Source: Il Giorno (Imagoeconomico)

A new fresh look to streets

Suddenly, streets and public space became the places we were craving the most. We started to realize how much we took them for granted all this time. Without all the traffic and cars, the streets looked like a new free space for people.

On April 30, the Milan municipality announced one of the most ambitious urban programs in Europe to tackle the Coronavirus crisis. It lays out the reallocation of street space from cars to cycling and pedestrians.

Strade Aperte Program — Source: Comune di Milano

The program, called Strade Aperte (“Open Streets”), aimed to turn 35km of streets into cycling and walking space over the summer. As more and more residents perceived public transport as unsafe, the program aimed to reduce car use by opening up the city to alternative greenways to move. Milan is small and dense, with the average commute standing at 4km, making the switch from cars possible and relatively easy.

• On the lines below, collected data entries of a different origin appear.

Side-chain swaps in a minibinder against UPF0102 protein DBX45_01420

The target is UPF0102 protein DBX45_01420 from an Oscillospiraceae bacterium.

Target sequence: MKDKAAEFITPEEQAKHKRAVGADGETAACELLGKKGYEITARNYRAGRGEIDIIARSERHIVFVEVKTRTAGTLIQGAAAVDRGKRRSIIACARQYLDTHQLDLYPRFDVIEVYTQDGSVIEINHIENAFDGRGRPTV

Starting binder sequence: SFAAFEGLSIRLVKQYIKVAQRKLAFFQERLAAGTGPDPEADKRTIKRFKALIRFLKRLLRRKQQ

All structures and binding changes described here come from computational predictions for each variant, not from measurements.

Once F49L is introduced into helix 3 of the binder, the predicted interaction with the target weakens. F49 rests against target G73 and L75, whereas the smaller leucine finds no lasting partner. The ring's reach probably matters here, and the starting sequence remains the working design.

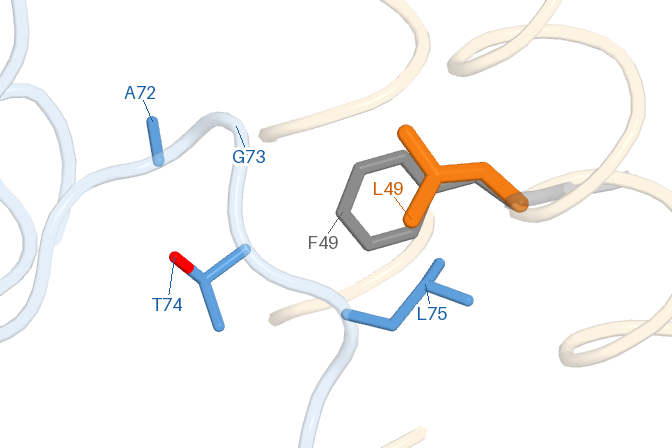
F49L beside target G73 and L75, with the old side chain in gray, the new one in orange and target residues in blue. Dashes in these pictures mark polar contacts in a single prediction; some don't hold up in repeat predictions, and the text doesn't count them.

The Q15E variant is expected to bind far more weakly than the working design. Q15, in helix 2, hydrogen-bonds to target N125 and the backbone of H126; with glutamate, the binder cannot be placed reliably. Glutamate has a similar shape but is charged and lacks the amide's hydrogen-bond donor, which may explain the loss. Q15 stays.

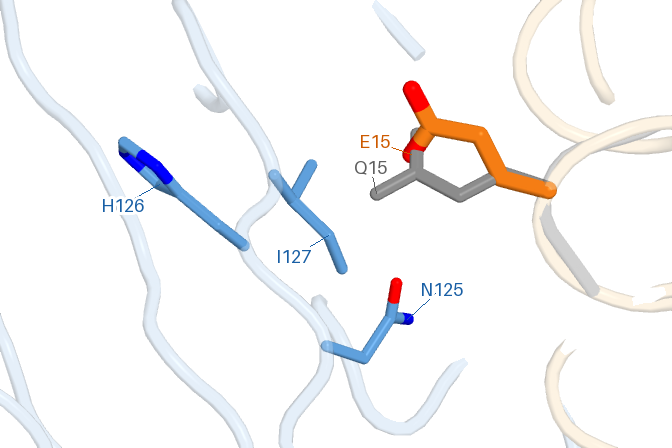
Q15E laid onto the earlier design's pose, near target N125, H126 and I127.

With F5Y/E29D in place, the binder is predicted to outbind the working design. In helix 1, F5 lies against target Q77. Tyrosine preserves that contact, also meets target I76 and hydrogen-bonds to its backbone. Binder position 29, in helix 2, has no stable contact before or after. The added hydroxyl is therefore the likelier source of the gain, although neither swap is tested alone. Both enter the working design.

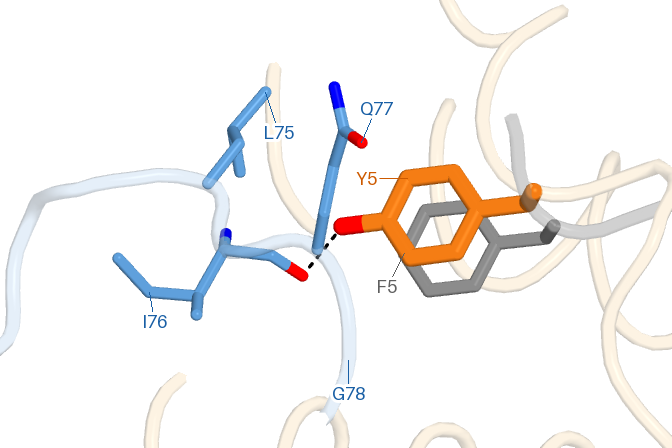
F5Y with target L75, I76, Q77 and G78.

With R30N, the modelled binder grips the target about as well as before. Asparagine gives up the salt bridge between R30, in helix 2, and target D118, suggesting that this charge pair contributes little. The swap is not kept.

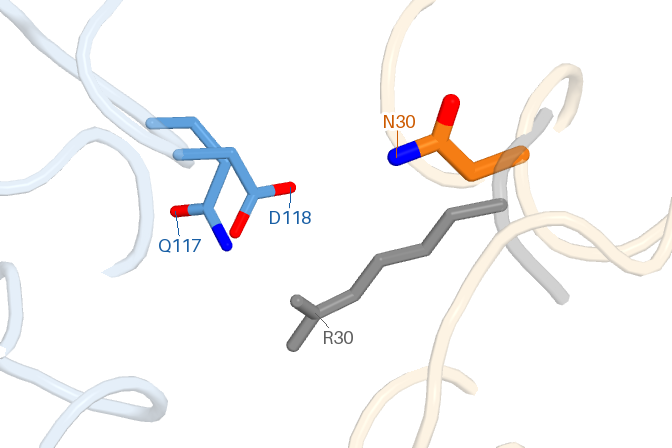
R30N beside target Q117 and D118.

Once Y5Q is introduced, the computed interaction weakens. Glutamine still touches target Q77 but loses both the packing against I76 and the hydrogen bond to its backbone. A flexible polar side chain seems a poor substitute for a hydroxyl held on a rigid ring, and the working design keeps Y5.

35km cycle lane plan — Source: Comune di Milano
Ph. Pierfrancesco Maran — Source: La Repubblica

Besides strengthening the city’s bike lane network, the program also introduced 30km/h speed limits in many roads to make the streets safer for everyone. Some parking lots will be converted to outdoor seating spaces and extended sidewalks.

The program is rethinking Milan as a blueprint for other cities as they scramble to respond to the health and economic crisis. Allowing more room for people in cities means allowing more room for bars, shops and restaurants, boosting street life — a healthy, safe and sustainable plan for our environment.

As part of this initiative, Italy’s Ministry of Transport announced a “bike bonus”, a 60% state subsidy on the purchase of a bicycle or a subscription to a shared mobility network for city residents. The subsidy, which is available until the end of 2020, aims to encourage people to use bikes and scooters to move around.

The importance of public space and public life

In the middle of the lockdown, I remember seeing two old men seating on a bench as I walked my dog. They sat on opposite ends, talking under a tree. They shouldn’t have been there — the 6 pm bulletin by the Civil Protection had become a regular appointment, a litany of death and trauma. Experts advised elderly people to stay home and some would have thought they were being irresponsible — it wasn’t safe, or wise, for them to be there. As I got closer to them, I realized they knew this — they were looking for some company, someone to talk to, they were lonely.

This was something we all felt during the pandemic — we were all lonely to some extent, although we, the younger generations, knew how to use technology to compensate for being alone — Zoom and House Party became part of our daily lives. Mental health, depression and anxiety have been an invisible killer in this global crisis and Italians seemed to strive to fill the void that vanished communities, silent bars, closed schools had left in their lives. They drew rainbows on their windows and pavements, sang from their balconies and shared love messages while isolated.

Balconies became a symbol of Italians’ attempt to bridge this social distance and to give space to social relationships.

Ph. Alberto Lingria — Reuters

Urban lifestyle after Covid-19

At the time of writing, Milan reopened its streets and fear has started to wane from our city. The urban life faces the challenge of enforcing physical distancing — staying physically far from one another — without causing social distancing — staying emotionally, personally, socially close. Streets will be the new homes of our social life, and with less space for cars, the human scale looks poised for becoming the new core or our cities. With a new identity, perhaps more in harmony with nature, the environment and health, cities will keep being the place where we can thrive together.

And Milan could rediscover a new identity founded on new values such as mobility, time and community. As Monocle Magazine’s The Urbanist puts it, “Cities are cities because they have got people in them, and people need to come together to make cities come alive.” We need to come back together one day, and in Milan, we hope we will do it unfolding streets of new lives and encounters.